Yolsuzluk konusunda hiç kimse, hiçbir siyasi parti AKP’nin eline su dökemez, burada haklarını teslim edelim. Yaptıkları yolsuzlukların türünü Patent Enstitüsü’ne tescil ettirseler, Patent Enstitüsü 24 saat çalışsa, başka işlere ayıracak zamanı kalmaz. Bunlarda her türlü numara var. Kamu İhale Kurumu’nun içine yolsuzluk çetesi kurma kimin aklına gelirdi, bunlar onu da yaptılar. Yolsuzlukla mücadele kurumu içinde yolsuzluk yapanlar var. Aklınıza fitreden yolsuzluk yapan, kurban yolsuzluğu aklınıza gelir miydi, zekat yolsuzluğu yine bunların eseri. Şimdi kalkmışlar, ‘Biz yolsuzluk yapmıyoruz’ Sen onu külahıma anlatacaksın.”

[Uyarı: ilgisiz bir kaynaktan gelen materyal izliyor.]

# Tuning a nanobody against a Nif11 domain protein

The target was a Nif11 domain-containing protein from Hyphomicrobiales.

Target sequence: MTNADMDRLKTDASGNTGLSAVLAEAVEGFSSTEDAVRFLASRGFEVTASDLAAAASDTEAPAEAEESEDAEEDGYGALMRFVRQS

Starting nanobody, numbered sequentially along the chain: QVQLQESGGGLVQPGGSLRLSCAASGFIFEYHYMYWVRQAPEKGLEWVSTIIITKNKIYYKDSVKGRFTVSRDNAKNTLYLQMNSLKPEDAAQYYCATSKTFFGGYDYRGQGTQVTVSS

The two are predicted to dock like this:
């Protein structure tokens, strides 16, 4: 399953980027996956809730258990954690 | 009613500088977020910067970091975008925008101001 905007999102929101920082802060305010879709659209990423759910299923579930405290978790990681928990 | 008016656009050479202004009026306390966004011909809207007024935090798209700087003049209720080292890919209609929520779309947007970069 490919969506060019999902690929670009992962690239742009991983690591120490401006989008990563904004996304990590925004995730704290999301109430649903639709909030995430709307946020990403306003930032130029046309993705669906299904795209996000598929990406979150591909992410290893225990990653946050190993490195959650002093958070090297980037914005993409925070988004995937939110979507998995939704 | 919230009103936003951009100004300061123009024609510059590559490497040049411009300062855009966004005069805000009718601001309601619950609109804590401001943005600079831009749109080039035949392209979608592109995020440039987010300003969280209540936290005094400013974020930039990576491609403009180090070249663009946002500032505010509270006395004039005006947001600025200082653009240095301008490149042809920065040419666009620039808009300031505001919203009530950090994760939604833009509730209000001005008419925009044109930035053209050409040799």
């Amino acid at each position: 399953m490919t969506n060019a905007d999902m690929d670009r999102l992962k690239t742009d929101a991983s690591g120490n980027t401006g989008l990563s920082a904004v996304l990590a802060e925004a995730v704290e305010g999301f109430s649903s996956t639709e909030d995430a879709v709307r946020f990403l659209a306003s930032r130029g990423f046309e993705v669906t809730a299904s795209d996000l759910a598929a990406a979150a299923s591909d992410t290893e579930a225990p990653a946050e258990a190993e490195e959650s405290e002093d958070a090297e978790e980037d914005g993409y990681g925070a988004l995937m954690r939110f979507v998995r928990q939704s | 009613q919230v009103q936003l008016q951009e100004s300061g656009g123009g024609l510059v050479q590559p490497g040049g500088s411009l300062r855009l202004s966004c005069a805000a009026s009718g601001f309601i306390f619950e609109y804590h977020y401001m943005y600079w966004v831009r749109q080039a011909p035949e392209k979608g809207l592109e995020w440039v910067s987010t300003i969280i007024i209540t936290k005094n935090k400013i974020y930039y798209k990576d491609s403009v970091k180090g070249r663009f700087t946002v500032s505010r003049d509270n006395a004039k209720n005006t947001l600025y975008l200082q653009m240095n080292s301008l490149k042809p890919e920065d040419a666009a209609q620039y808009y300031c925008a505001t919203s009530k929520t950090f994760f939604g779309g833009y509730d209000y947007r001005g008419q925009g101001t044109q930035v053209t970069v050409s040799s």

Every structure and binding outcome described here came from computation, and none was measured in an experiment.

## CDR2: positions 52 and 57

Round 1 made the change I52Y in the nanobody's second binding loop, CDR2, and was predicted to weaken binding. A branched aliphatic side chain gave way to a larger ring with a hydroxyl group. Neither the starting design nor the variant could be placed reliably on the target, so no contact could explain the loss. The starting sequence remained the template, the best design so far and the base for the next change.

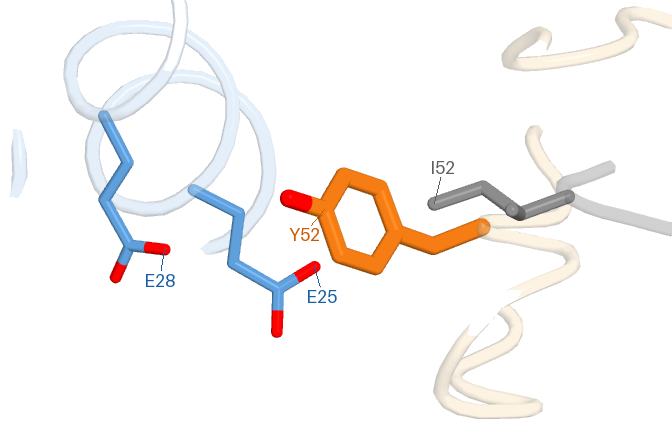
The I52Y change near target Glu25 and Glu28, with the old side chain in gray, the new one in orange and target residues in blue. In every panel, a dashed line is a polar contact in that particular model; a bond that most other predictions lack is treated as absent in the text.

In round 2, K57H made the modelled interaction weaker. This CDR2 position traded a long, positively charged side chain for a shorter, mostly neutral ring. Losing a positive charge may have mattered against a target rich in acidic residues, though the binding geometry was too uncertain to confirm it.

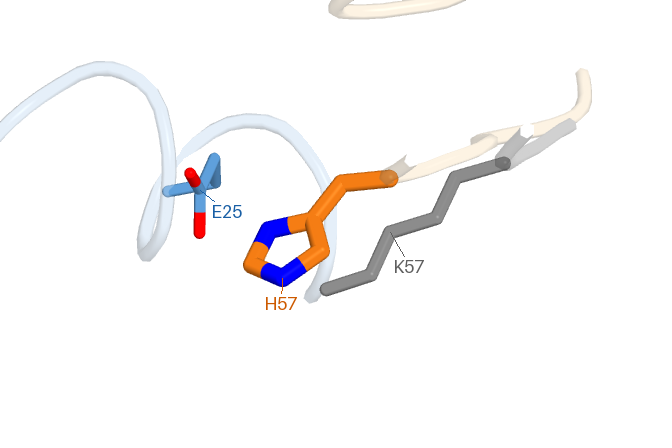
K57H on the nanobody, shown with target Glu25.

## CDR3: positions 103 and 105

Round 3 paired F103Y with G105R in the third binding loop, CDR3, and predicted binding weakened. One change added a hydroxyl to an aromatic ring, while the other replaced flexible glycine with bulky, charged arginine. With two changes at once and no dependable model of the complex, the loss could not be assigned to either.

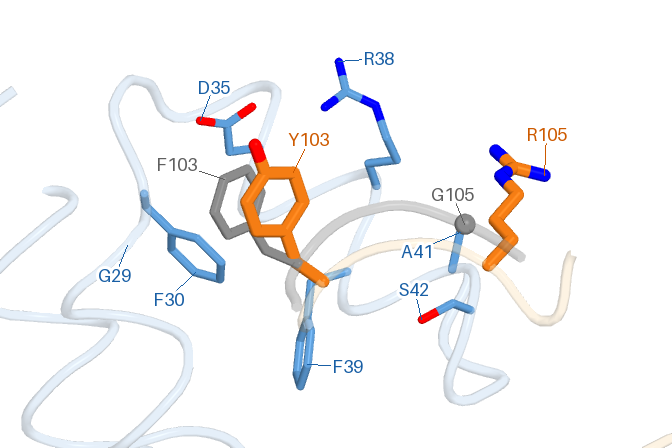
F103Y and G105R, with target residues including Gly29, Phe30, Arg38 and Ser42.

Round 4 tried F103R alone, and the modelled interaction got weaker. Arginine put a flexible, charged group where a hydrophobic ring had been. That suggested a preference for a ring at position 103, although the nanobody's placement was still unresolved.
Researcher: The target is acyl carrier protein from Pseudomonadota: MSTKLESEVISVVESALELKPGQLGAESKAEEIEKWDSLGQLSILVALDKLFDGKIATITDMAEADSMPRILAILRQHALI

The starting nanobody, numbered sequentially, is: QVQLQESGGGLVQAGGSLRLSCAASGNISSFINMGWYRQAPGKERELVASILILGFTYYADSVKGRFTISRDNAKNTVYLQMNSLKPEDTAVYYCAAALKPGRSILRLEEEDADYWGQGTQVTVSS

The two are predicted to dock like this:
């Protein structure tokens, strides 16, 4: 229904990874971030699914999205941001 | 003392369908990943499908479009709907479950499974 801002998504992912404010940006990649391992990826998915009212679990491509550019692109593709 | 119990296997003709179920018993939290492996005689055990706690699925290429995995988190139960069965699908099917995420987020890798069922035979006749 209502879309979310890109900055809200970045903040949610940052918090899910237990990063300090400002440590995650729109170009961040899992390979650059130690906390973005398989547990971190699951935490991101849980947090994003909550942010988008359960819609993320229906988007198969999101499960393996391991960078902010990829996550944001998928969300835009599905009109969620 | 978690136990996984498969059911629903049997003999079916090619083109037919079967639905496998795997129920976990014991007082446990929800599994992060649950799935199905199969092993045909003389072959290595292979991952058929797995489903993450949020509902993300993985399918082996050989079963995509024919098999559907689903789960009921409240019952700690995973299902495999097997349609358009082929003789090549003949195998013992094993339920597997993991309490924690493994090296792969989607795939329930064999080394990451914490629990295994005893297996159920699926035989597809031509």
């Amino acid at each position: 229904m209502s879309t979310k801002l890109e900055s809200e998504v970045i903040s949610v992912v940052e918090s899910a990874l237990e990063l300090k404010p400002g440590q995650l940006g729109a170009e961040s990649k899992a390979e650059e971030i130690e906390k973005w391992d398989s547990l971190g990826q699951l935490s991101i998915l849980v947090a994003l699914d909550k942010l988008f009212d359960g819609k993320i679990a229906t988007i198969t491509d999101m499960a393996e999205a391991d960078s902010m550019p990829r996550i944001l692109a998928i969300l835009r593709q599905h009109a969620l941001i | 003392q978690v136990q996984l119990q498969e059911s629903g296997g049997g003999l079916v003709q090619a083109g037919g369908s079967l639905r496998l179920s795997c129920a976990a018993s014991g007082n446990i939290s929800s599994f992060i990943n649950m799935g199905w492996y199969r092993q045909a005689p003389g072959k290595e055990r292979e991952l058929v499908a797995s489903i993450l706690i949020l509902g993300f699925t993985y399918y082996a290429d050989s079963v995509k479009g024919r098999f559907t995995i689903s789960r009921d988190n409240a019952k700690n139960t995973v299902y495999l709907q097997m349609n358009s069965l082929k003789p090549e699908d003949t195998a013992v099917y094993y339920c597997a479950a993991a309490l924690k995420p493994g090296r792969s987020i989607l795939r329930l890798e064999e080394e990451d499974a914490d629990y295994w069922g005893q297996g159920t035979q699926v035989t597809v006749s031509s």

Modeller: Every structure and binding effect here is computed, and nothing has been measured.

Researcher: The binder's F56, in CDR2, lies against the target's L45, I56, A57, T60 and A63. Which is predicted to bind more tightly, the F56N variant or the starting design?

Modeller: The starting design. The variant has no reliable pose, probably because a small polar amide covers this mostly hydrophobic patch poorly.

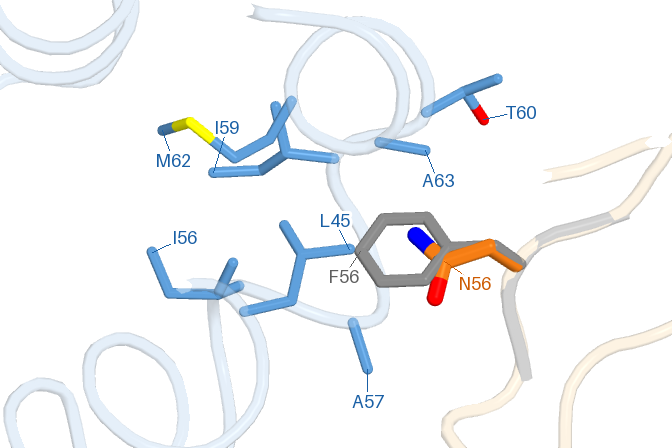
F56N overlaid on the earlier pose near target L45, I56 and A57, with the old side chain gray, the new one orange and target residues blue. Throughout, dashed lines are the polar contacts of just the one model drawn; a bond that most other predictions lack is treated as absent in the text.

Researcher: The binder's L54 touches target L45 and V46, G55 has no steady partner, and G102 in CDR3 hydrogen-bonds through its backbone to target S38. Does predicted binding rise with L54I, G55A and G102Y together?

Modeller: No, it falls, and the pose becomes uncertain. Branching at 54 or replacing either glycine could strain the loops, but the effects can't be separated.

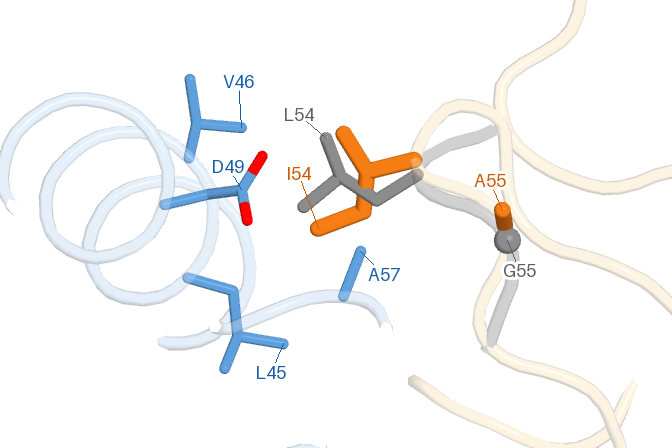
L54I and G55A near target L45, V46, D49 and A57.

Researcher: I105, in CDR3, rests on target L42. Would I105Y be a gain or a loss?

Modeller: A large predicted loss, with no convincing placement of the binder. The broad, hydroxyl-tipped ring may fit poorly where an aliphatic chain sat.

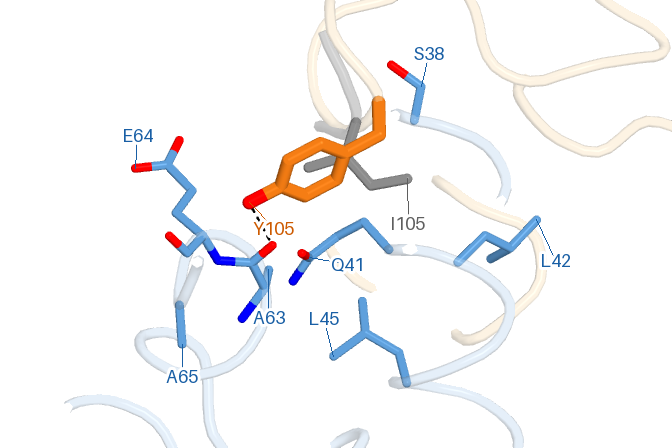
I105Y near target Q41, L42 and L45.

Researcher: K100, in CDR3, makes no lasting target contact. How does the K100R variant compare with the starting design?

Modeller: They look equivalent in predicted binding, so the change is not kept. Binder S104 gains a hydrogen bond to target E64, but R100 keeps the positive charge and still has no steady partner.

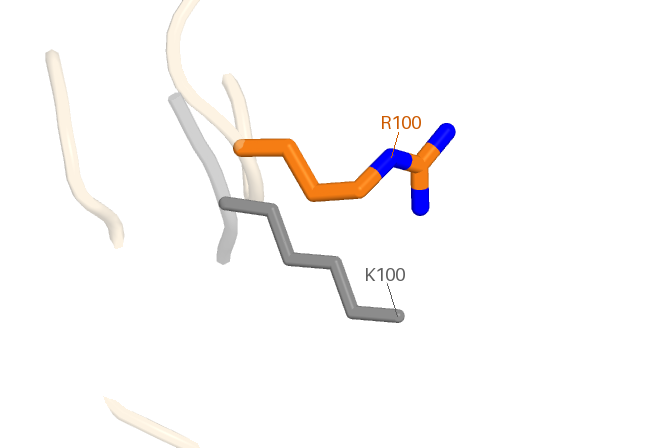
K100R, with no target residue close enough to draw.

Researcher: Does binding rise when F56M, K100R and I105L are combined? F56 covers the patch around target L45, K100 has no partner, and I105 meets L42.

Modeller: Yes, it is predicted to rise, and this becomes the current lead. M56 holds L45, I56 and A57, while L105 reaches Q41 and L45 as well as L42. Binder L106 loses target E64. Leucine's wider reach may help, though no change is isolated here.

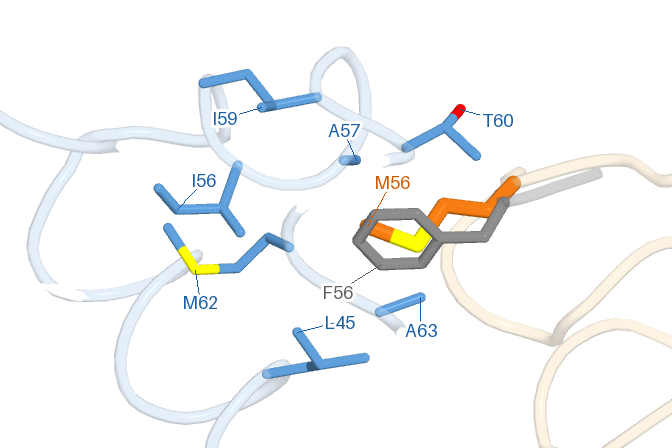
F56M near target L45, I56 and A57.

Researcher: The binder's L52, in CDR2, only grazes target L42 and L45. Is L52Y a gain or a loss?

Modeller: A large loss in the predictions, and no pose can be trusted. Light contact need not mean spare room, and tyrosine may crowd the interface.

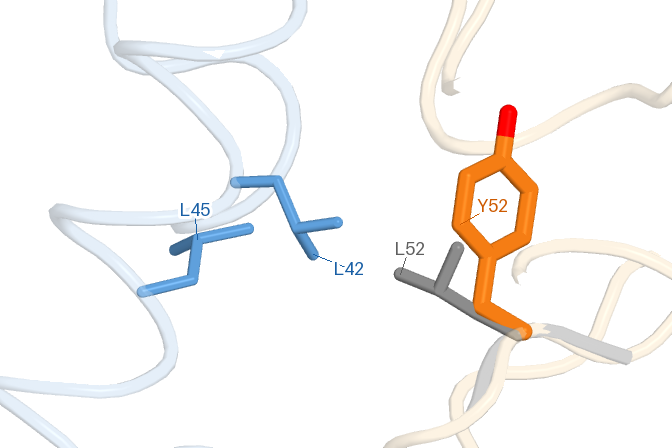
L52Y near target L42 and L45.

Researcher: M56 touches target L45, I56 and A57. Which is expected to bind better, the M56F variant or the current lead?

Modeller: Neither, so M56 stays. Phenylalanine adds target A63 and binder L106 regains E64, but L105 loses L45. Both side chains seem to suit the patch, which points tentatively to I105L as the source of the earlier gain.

-”Sır küpü de var para küpü de”-
Kılıçdaroğlu, mal varlığını devletin resmi kağıtlarını doldurarak CHP’nin internet sitesine koyduğunu anımsatarak, kimden alacağı, kimden borcu olduğu, evinin ada paftası, çocuklarının mal varlığının burada bulunduğunu kaydetti. Kılıçdaroğlu, Erdoğan’a, ”Sen yolsuzluk yapmadığını söylüyorsan, mal varlığına güveniyorsan Kemal Kılıçdardoğlu’nun yaptığını aynen yap, AKP’nin internet sitesine koy” diye seslenerek, şöyle devam etti:
”Koyabilir mi- Nerden koyacak, koyamaz. Kul hakkı yiyen adamdan, yoksulun, fakir fukaranın hakkını yiyenlerden korkun. Bunlardan, dini siyasete alet edenlerden bu memlekete hayır gelmez. Artık bunu herkesin bilmezi lazım. Recep Tayyip Erdoğan ve kırk haramiler. Aynen devam ediyor. Kırk haramiler kervanında her türlü adam var; sır küpü de var para küpü de var, hepsi var. Bunların bir de yolsuzluk marşı var, Erdoğan, mikrofonu görünce dayanamaz; beraber yürüttük biz bu yollardan… Beraber yürüttüler, gözünüz doysun arkadaş, dünyalığınızı yaptınız, yedi sülalenize de yetecek mal varlığınız var. Ne istiyorsunuz bu milletten, yeter artık. Bunu söylüyorum, rahatları kaçıyor.
Erdoğan’da yeni bir fobi oluştu; Kemal Kılıçdaroğlu fobisi. Ben muhalefet partisi lideriyim, normal olarak bir iktidarın yaptığı yolsuzluk, ahlaksızlık, hırsızlıkları anlatmak zorundayım, görevim de zaten bu, adı üstünde muhalefet partisi. Peki Erdoğan’ın görevi ne, muhalefet partisine muhalefet etme görevini üstlenmiş. Sabah kalkıyor Kılıçdaroğlu, akşam yatıyor Kılıçdaroğlu, gece rüyada görüyor Kılıçdaroğlu, sabah afakanlar basıyor ne oldu diyor. Erdoğan, Kılıçdaroğlu’nu sen yattığın her saniye rüyanda göreceksin, hiç endişen olmasın. Bu fobinin tedavisi yok. Korkunun ecele faydası yok, yolsuzlukların üzerine gideceğiz Erdoğan rahatsız olsun diye gideceğiz.”
Bir gencin, aç ve açıkta olduklarını, işe girmek için referans olması gerektiğini söylemesi üzerine Kılıçdaroğlu, ”Dikkatli ol, dışarıya çıkarken Silivri’ye gidebilirsin” diye karşılık verdi.